「集中力」を自己PRで伝える場合のポイント
仕事における「集中力」とは、「一つの業務や課題に意識を集中して取り組み、成果を上げる力」を指します。自己PRで集中力をアピールする際には、単に集中力があるというだけではなく、その結果どのような成果が上がったのかまでをセットにして伝えることがポイントです。
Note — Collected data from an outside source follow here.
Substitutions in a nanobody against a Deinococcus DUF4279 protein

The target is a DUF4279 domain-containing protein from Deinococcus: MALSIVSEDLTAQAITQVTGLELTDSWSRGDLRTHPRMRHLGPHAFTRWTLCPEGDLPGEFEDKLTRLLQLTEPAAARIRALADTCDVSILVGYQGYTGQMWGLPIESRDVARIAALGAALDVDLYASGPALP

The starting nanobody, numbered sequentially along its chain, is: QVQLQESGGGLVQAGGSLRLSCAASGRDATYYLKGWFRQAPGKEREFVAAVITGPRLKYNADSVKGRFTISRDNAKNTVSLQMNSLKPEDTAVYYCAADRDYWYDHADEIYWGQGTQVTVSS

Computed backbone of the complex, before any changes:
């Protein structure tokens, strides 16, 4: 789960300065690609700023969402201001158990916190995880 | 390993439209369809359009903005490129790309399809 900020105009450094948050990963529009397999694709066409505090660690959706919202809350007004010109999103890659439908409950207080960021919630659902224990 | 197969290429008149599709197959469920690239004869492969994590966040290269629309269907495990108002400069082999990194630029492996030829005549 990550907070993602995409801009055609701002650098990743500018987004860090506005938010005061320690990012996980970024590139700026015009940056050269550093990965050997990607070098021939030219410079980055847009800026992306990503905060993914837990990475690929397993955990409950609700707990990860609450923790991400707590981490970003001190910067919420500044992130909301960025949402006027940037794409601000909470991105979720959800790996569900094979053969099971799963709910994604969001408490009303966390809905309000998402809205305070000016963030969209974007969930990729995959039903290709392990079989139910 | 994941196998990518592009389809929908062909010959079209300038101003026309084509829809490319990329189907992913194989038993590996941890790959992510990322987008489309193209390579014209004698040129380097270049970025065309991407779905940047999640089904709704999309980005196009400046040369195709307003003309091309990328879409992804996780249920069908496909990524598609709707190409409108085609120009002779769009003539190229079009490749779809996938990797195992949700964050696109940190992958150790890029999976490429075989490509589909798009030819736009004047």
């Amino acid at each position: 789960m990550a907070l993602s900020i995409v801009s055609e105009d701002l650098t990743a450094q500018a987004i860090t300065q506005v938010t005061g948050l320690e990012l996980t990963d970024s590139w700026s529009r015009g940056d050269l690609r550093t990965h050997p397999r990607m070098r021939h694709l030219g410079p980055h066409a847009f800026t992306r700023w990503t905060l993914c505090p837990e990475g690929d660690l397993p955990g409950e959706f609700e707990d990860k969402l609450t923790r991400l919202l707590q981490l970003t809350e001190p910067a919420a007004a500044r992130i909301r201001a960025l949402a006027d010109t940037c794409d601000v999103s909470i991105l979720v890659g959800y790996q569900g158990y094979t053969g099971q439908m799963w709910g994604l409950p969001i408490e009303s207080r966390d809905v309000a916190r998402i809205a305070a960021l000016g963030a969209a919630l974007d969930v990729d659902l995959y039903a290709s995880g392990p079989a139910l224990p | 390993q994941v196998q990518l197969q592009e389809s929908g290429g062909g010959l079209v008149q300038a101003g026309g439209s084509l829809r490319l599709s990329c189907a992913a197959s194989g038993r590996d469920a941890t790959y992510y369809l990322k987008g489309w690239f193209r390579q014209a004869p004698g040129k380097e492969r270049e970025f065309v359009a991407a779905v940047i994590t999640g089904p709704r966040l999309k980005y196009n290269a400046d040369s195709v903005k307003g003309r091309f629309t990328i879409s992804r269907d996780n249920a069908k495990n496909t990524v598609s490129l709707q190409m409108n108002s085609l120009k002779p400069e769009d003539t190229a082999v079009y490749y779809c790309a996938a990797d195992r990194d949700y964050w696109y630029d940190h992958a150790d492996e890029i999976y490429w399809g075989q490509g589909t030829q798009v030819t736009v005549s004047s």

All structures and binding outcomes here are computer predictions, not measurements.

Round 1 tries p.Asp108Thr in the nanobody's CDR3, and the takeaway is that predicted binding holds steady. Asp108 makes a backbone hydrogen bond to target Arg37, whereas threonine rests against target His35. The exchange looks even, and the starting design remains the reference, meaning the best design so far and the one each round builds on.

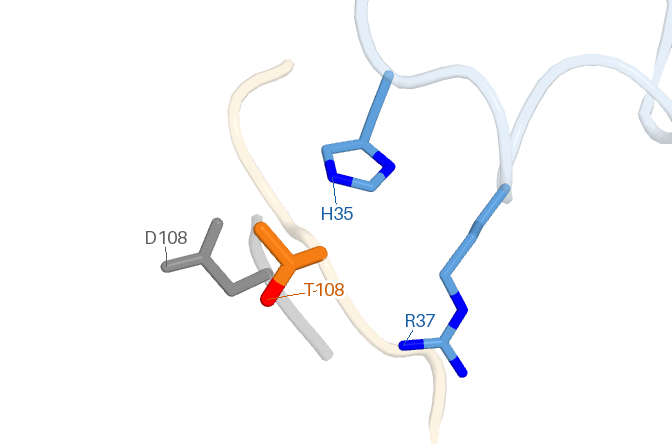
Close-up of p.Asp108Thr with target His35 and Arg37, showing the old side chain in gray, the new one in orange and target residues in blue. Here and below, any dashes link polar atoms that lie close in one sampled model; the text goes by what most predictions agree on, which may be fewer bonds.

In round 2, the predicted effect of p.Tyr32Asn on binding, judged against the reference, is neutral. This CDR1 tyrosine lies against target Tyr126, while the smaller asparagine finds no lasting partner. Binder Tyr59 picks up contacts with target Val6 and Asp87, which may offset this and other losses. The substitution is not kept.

何かに没頭するというだけの一般的な集中力ではなく、集中力の高さがどう業務に寄与したのかなど、自身のエピソードに基づいた自分らしい「集中力」を具体的に伝えるといいでしょう。
また、集中力をアピールしたつもりが、伝え方によっては、「一つのことしかできない・取り組まないのでは?」「仕事の好き嫌いがあるかも」「自分個人で集中することはできても、周囲と協業することについては苦手かも」という懸念を持たれる可能性もあります。ミドルシニアになってくると、個人の業務や課題に対する集中力というよりも、組織の課題やミッションに対して集中力を発揮し、メンバーの総力をあげて成果を出すという考えが大切です。
「集中力」の自己PR例文
「集中力」を強みとして伝える自己PR例文を職種別にご紹介します。
会計・コンサルタント職の自己PR例文
私の強みは、物事の優先順位付けを的確に行い成果を出す「集中力」です。
前職では所属部署の人員が多くはない中で、顧客の状況や要望は多岐にわたり、常に業務がひっ迫していました。このままでは顧客に有益な課題解決・価値提供ができないと考え、今までのコンサルティング業務の中で成功している事例から共通要素を抽出し、顧客の経営・業務分析をする観点を重要項目に絞り、業務を効率化できるフレームワークを開発。それを基に分析し、顧客の決裁権者(CFOや経理財務部長など)と同じ目線でやりとりできるようにもしました。論点が双方で整理されて共通認識を持って進められることから、効率的に案件を獲得しコンサルティングサービスの提供まで実行可能になりました。属人化していたものを共通化・可視化したことで、売上は◯%アップ、案件数も◯%アップとなり、チームの底上げにも貢献できました。この経験スキルは貴社でも活かせると考えております。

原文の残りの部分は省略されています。